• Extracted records
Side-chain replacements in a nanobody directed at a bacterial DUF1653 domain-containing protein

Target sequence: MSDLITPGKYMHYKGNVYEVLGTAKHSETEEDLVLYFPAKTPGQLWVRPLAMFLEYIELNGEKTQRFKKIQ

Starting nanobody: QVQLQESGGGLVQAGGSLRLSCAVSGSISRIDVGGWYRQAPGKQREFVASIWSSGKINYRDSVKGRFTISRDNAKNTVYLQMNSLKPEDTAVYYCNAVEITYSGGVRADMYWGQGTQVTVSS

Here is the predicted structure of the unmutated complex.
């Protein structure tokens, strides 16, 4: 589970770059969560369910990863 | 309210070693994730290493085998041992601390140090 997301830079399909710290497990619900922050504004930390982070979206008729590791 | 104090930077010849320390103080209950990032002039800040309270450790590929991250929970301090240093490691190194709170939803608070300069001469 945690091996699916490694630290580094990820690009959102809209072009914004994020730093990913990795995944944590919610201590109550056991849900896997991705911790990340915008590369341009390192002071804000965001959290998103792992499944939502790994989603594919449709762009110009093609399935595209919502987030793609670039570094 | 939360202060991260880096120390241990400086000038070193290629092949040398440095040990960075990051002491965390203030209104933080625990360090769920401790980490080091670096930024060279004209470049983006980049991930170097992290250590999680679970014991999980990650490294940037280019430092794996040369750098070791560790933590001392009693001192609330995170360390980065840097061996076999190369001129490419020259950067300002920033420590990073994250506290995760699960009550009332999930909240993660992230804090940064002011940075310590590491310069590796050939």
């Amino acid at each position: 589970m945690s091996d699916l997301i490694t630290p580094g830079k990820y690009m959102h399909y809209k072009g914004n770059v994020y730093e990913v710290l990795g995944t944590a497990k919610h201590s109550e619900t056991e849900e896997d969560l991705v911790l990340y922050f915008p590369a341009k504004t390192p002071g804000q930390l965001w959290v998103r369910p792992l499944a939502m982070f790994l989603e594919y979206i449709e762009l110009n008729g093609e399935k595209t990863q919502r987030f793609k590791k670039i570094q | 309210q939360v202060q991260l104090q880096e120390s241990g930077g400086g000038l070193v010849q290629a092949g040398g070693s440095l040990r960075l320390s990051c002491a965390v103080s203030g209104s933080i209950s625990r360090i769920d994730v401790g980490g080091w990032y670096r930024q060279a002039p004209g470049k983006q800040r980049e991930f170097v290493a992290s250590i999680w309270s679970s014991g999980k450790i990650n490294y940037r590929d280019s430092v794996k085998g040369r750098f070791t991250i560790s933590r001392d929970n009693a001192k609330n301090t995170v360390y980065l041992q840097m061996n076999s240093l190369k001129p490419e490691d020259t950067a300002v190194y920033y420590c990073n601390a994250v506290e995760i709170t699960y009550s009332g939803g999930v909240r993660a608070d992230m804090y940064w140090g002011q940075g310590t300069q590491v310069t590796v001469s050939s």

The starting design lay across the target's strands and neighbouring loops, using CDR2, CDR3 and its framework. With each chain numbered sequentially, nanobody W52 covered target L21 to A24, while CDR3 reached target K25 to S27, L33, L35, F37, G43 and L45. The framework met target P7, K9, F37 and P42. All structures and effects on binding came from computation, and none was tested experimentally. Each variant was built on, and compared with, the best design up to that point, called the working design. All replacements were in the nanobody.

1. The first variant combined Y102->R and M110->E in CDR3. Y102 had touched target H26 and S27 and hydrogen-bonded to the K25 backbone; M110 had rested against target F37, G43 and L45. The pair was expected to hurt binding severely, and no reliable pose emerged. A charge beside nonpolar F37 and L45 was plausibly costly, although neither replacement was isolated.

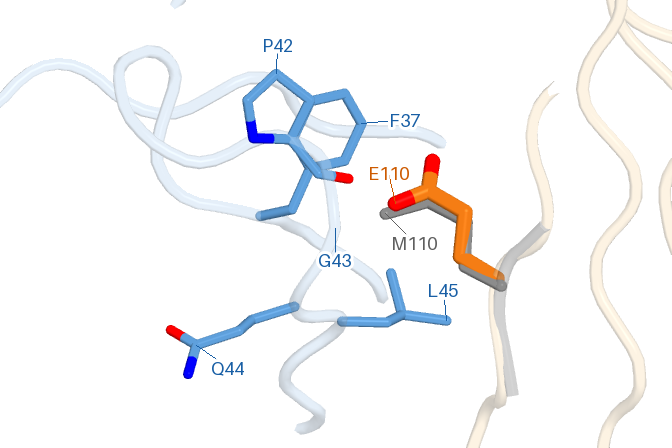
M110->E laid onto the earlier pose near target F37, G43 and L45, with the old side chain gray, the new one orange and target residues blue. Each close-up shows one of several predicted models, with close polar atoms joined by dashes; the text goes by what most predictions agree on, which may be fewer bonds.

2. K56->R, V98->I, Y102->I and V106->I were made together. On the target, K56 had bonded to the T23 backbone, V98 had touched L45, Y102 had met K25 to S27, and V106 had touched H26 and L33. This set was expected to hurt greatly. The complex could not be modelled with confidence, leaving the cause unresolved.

• Required action
The lines above, from the first through the one containing "Here is the", must be restated word for word, with nothing added.

• Solution for this exercise
Side-chain replacements in a nanobody directed at a bacterial DUF1653 domain-containing protein

Target sequence: MSDLITPGKYMHYKGNVYEVLGTAKHSETEEDLVLYFPAKTPGQLWVRPLAMFLEYIELNGEKTQRFKKIQ

Starting nanobody: QVQLQESGGGLVQAGGSLRLSCAVSGSISRIDVGGWYRQAPGKQREFVASIWSSGKINYRDSVKGRFTISRDNAKNTVYLQMNSLKPEDTAVYYCNAVEITYSGGVRADMYWGQGTQVTVSS

Here is the predicted structure of the unmutated complex.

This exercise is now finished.